Exercise goal.
Repeat the material exactly, leaving no line out.
----------
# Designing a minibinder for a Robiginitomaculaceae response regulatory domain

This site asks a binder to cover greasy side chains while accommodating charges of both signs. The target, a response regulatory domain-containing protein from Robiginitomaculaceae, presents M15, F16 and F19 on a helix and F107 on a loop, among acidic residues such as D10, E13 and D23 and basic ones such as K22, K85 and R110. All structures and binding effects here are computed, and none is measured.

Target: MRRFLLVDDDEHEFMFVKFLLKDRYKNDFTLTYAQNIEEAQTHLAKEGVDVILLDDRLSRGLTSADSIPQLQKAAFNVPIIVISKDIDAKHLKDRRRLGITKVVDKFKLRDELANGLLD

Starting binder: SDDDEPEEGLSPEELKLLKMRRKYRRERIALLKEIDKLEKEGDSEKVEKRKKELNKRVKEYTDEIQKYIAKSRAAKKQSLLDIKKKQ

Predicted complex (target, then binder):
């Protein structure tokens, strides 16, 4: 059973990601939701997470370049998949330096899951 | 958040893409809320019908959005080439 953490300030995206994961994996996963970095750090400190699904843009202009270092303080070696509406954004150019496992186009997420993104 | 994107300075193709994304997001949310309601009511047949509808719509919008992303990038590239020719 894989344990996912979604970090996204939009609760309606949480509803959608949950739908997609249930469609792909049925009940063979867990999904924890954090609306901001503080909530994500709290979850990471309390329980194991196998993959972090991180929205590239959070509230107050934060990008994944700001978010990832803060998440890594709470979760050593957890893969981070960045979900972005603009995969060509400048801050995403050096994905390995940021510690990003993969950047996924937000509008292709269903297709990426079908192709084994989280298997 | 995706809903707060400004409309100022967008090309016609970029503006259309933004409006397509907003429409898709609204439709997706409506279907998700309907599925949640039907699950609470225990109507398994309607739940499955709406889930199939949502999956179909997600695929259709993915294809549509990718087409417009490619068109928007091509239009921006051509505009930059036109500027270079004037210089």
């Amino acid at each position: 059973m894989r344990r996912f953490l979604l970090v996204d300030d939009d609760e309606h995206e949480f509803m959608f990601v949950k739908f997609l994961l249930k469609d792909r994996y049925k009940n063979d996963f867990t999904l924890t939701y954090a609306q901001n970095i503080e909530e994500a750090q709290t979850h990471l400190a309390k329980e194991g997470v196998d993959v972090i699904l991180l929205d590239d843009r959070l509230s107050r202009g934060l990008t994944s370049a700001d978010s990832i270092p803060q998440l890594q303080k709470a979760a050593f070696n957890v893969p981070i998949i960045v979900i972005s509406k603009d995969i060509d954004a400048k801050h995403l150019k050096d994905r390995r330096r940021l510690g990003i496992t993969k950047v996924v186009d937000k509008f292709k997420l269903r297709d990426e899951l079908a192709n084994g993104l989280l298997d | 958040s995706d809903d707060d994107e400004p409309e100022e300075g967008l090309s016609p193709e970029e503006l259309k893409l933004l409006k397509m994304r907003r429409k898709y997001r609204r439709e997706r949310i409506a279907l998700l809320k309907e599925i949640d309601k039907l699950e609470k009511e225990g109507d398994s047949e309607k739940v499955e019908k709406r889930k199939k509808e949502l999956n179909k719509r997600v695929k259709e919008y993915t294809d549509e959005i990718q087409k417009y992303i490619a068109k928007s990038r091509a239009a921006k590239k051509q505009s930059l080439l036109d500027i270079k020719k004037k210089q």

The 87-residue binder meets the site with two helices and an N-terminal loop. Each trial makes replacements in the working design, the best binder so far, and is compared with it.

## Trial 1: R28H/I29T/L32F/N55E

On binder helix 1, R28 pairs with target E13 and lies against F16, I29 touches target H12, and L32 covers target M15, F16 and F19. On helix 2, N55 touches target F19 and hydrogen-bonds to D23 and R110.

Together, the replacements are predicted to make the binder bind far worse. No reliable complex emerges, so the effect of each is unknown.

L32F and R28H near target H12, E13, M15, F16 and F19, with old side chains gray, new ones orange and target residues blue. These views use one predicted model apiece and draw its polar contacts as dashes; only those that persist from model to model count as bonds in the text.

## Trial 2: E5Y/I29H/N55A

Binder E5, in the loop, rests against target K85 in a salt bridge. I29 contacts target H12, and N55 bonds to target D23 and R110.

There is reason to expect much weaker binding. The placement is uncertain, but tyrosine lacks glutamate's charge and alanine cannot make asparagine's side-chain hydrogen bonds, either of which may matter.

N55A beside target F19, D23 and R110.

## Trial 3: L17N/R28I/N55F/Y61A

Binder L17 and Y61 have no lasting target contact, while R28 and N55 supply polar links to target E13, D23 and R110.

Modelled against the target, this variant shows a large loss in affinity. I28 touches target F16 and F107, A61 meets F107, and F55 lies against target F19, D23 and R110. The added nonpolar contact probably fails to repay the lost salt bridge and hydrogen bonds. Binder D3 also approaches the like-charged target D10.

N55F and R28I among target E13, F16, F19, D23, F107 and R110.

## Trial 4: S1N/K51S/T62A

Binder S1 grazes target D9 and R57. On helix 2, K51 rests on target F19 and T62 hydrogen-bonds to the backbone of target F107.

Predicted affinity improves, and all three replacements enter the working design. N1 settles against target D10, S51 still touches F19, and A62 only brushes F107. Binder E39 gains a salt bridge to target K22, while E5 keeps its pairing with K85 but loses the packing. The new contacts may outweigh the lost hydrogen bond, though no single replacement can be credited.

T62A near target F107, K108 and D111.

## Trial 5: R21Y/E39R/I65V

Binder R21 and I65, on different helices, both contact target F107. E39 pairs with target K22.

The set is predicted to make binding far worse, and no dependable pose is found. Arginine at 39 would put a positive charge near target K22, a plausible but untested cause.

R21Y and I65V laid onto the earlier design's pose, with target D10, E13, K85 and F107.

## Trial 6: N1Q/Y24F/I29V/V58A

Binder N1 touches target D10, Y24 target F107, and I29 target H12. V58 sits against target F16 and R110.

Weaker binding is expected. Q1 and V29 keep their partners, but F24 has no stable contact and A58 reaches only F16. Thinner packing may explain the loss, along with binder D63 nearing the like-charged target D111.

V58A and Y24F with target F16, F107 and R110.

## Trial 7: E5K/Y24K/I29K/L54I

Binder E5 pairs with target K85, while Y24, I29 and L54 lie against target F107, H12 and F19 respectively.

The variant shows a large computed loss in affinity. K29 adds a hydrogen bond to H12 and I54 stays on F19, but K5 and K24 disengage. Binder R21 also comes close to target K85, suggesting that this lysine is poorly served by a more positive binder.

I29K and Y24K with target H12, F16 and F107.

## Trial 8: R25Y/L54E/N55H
----------
Task solution.
# Designing a minibinder for a Robiginitomaculaceae response regulatory domain

This site asks a binder to cover greasy side chains while accommodating charges of both signs. The target, a response regulatory domain-containing protein from Robiginitomaculaceae, presents M15, F16 and F19 on a helix and F107 on a loop, among acidic residues such as D10, E13 and D23 and basic ones such as K22, K85 and R110. All structures and binding effects here are computed, and none is measured.

Target: MRRFLLVDDDEHEFMFVKFLLKDRYKNDFTLTYAQNIEEAQTHLAKEGVDVILLDDRLSRGLTSADSIPQLQKAAFNVPIIVISKDIDAKHLKDRRRLGITKVVDKFKLRDELANGLLD

Starting binder: SDDDEPEEGLSPEELKLLKMRRKYRRERIALLKEIDKLEKEGDSEKVEKRKKELNKRVKEYTDEIQKYIAKSRAAKKQSLLDIKKKQ

Predicted complex (target, then binder):
């Protein structure tokens, strides 16, 4: 059973990601939701997470370049998949330096899951 | 958040893409809320019908959005080439 953490300030995206994961994996996963970095750090400190699904843009202009270092303080070696509406954004150019496992186009997420993104 | 994107300075193709994304997001949310309601009511047949509808719509919008992303990038590239020719 894989344990996912979604970090996204939009609760309606949480509803959608949950739908997609249930469609792909049925009940063979867990999904924890954090609306901001503080909530994500709290979850990471309390329980194991196998993959972090991180929205590239959070509230107050934060990008994944700001978010990832803060998440890594709470979760050593957890893969981070960045979900972005603009995969060509400048801050995403050096994905390995940021510690990003993969950047996924937000509008292709269903297709990426079908192709084994989280298997 | 995706809903707060400004409309100022967008090309016609970029503006259309933004409006397509907003429409898709609204439709997706409506279907998700309907599925949640039907699950609470225990109507398994309607739940499955709406889930199939949502999956179909997600695929259709993915294809549509990718087409417009490619068109928007091509239009921006051509505009930059036109500027270079004037210089």
């Amino acid at each position: 059973m894989r344990r996912f953490l979604l970090v996204d300030d939009d609760e309606h995206e949480f509803m959608f990601v949950k739908f997609l994961l249930k469609d792909r994996y049925k009940n063979d996963f867990t999904l924890t939701y954090a609306q901001n970095i503080e909530e994500a750090q709290t979850h990471l400190a309390k329980e194991g997470v196998d993959v972090i699904l991180l929205d590239d843009r959070l509230s107050r202009g934060l990008t994944s370049a700001d978010s990832i270092p803060q998440l890594q303080k709470a979760a050593f070696n957890v893969p981070i998949i960045v979900i972005s509406k603009d995969i060509d954004a400048k801050h995403l150019k050096d994905r390995r330096r940021l510690g990003i496992t993969k950047v996924v186009d937000k509008f292709k997420l269903r297709d990426e899951l079908a192709n084994g993104l989280l298997d | 958040s995706d809903d707060d994107e400004p409309e100022e300075g967008l090309s016609p193709e970029e503006l259309k893409l933004l409006k397509m994304r907003r429409k898709y997001r609204r439709e997706r949310i409506a279907l998700l809320k309907e599925i949640d309601k039907l699950e609470k009511e225990g109507d398994s047949e309607k739940v499955e019908k709406r889930k199939k509808e949502l999956n179909k719509r997600v695929k259709e919008y993915t294809d549509e959005i990718q087409k417009y992303i490619a068109k928007s990038r091509a239009a921006k590239k051509q505009s930059l080439l036109d500027i270079k020719k004037k210089q």

The 87-residue binder meets the site with two helices and an N-terminal loop. Each trial makes replacements in the working design, the best binder so far, and is compared with it.

## Trial 1: R28H/I29T/L32F/N55E

On binder helix 1, R28 pairs with target E13 and lies against F16, I29 touches target H12, and L32 covers target M15, F16 and F19. On helix 2, N55 touches target F19 and hydrogen-bonds to D23 and R110.

Together, the replacements are predicted to make the binder bind far worse. No reliable complex emerges, so the effect of each is unknown.

L32F and R28H near target H12, E13, M15, F16 and F19, with old side chains gray, new ones orange and target residues blue. These views use one predicted model apiece and draw its polar contacts as dashes; only those that persist from model to model count as bonds in the text.

## Trial 2: E5Y/I29H/N55A

Binder E5, in the loop, rests against target K85 in a salt bridge. I29 contacts target H12, and N55 bonds to target D23 and R110.

There is reason to expect much weaker binding. The placement is uncertain, but tyrosine lacks glutamate's charge and alanine cannot make asparagine's side-chain hydrogen bonds, either of which may matter.

N55A beside target F19, D23 and R110.

## Trial 3: L17N/R28I/N55F/Y61A

Binder L17 and Y61 have no lasting target contact, while R28 and N55 supply polar links to target E13, D23 and R110.

Modelled against the target, this variant shows a large loss in affinity. I28 touches target F16 and F107, A61 meets F107, and F55 lies against target F19, D23 and R110. The added nonpolar contact probably fails to repay the lost salt bridge and hydrogen bonds. Binder D3 also approaches the like-charged target D10.

N55F and R28I among target E13, F16, F19, D23, F107 and R110.

## Trial 4: S1N/K51S/T62A

Binder S1 grazes target D9 and R57. On helix 2, K51 rests on target F19 and T62 hydrogen-bonds to the backbone of target F107.

Predicted affinity improves, and all three replacements enter the working design. N1 settles against target D10, S51 still touches F19, and A62 only brushes F107. Binder E39 gains a salt bridge to target K22, while E5 keeps its pairing with K85 but loses the packing. The new contacts may outweigh the lost hydrogen bond, though no single replacement can be credited.

T62A near target F107, K108 and D111.

## Trial 5: R21Y/E39R/I65V

Binder R21 and I65, on different helices, both contact target F107. E39 pairs with target K22.

The set is predicted to make binding far worse, and no dependable pose is found. Arginine at 39 would put a positive charge near target K22, a plausible but untested cause.

R21Y and I65V laid onto the earlier design's pose, with target D10, E13, K85 and F107.

## Trial 6: N1Q/Y24F/I29V/V58A

Binder N1 touches target D10, Y24 target F107, and I29 target H12. V58 sits against target F16 and R110.

Weaker binding is expected. Q1 and V29 keep their partners, but F24 has no stable contact and A58 reaches only F16. Thinner packing may explain the loss, along with binder D63 nearing the like-charged target D111.

V58A and Y24F with target F16, F107 and R110.

## Trial 7: E5K/Y24K/I29K/L54I

Binder E5 pairs with target K85, while Y24, I29 and L54 lie against target F107, H12 and F19 respectively.

The variant shows a large computed loss in affinity. K29 adds a hydrogen bond to H12 and I54 stays on F19, but K5 and K24 disengage. Binder R21 also comes close to target K85, suggesting that this lysine is poorly served by a more positive binder.

I29K and Y24K with target H12, F16 and F107.

## Trial 8: R25Y/L54E/N55H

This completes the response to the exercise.